THE PROBLEM. Repeat exactly the lines of the records below, starting at the line containing "In trial 4 the" and ending at the line containing "V32→R among target L5, H63, S89 and F91.". Leave the pictures out.
╭─ LISTED ENTRIES
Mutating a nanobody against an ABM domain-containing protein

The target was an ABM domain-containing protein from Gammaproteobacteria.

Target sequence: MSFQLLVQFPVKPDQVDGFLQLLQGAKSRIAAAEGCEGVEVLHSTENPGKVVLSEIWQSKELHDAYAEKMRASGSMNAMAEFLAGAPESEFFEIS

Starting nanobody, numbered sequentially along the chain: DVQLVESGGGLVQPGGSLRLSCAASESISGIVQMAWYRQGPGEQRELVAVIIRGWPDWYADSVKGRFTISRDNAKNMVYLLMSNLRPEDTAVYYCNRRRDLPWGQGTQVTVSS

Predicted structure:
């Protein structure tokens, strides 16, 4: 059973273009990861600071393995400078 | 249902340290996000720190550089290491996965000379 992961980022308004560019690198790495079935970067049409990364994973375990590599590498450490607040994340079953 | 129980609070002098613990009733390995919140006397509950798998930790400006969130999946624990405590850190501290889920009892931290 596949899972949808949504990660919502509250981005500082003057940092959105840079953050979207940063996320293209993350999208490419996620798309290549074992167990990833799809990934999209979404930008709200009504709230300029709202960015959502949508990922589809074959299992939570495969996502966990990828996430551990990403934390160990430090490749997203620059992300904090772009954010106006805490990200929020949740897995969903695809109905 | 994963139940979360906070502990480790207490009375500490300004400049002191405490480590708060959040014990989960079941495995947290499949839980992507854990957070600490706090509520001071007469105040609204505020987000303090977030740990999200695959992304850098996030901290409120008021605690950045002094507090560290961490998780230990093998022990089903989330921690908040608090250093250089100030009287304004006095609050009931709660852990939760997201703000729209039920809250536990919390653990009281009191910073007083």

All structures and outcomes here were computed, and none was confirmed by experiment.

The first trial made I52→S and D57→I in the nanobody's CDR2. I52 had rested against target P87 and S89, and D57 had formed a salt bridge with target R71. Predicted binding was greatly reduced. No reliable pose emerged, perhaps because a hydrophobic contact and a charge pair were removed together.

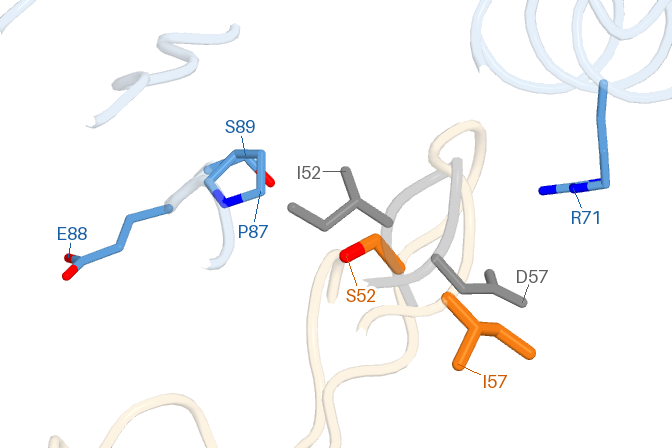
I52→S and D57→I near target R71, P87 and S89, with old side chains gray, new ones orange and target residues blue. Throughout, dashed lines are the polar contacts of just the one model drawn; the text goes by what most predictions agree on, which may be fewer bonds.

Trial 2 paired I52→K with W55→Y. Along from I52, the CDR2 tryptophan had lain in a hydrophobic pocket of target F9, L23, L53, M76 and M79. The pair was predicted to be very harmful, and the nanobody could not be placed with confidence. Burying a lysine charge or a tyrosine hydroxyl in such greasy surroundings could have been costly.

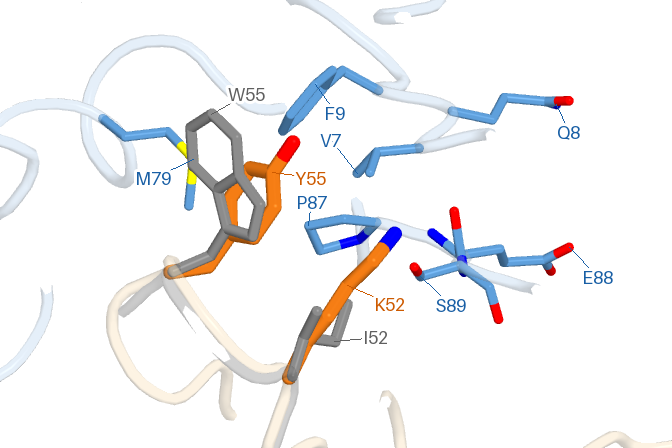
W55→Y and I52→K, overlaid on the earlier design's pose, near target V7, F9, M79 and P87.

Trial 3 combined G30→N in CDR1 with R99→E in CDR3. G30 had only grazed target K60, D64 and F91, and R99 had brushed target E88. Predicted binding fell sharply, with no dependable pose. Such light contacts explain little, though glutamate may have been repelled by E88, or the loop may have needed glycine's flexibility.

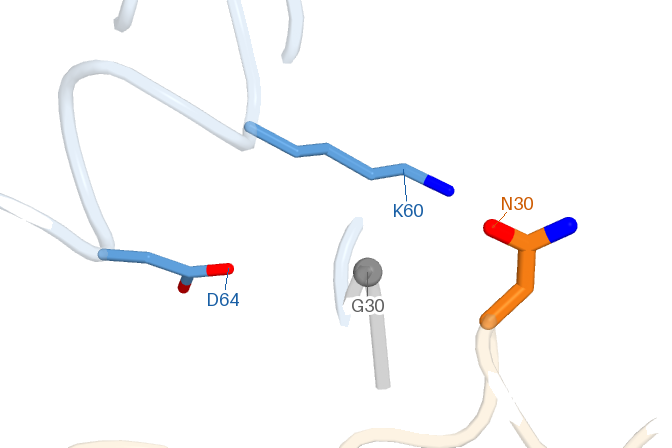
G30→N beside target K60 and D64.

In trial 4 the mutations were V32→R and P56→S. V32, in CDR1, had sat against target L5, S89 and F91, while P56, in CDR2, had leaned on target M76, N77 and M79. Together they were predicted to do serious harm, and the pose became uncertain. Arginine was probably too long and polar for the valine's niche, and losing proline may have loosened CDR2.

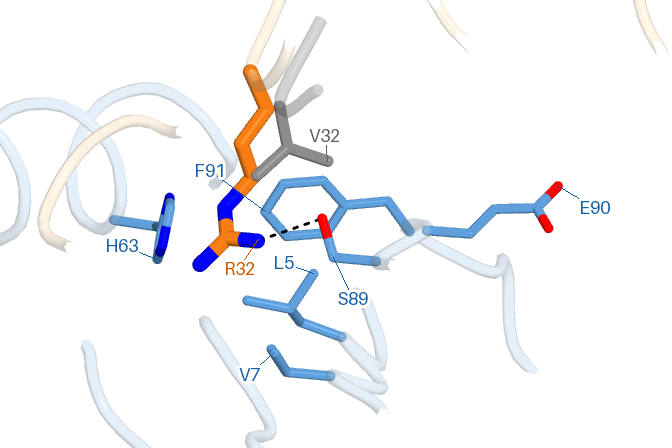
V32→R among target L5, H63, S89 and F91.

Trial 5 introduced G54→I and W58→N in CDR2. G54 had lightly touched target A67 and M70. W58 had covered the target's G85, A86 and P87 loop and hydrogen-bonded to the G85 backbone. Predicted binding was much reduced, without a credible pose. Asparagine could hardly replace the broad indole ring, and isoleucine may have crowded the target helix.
╰─
YOUR RESPONSE.
In trial 4 the mutations were V32→R and P56→S. V32, in CDR1, had sat against target L5, S89 and F91, while P56, in CDR2, had leaned on target M76, N77 and M79. Together they were predicted to do serious harm, and the pose became uncertain. Arginine was probably too long and polar for the valine's niche, and losing proline may have loosened CDR2.

V32→R among target L5, H63, S89 and F91.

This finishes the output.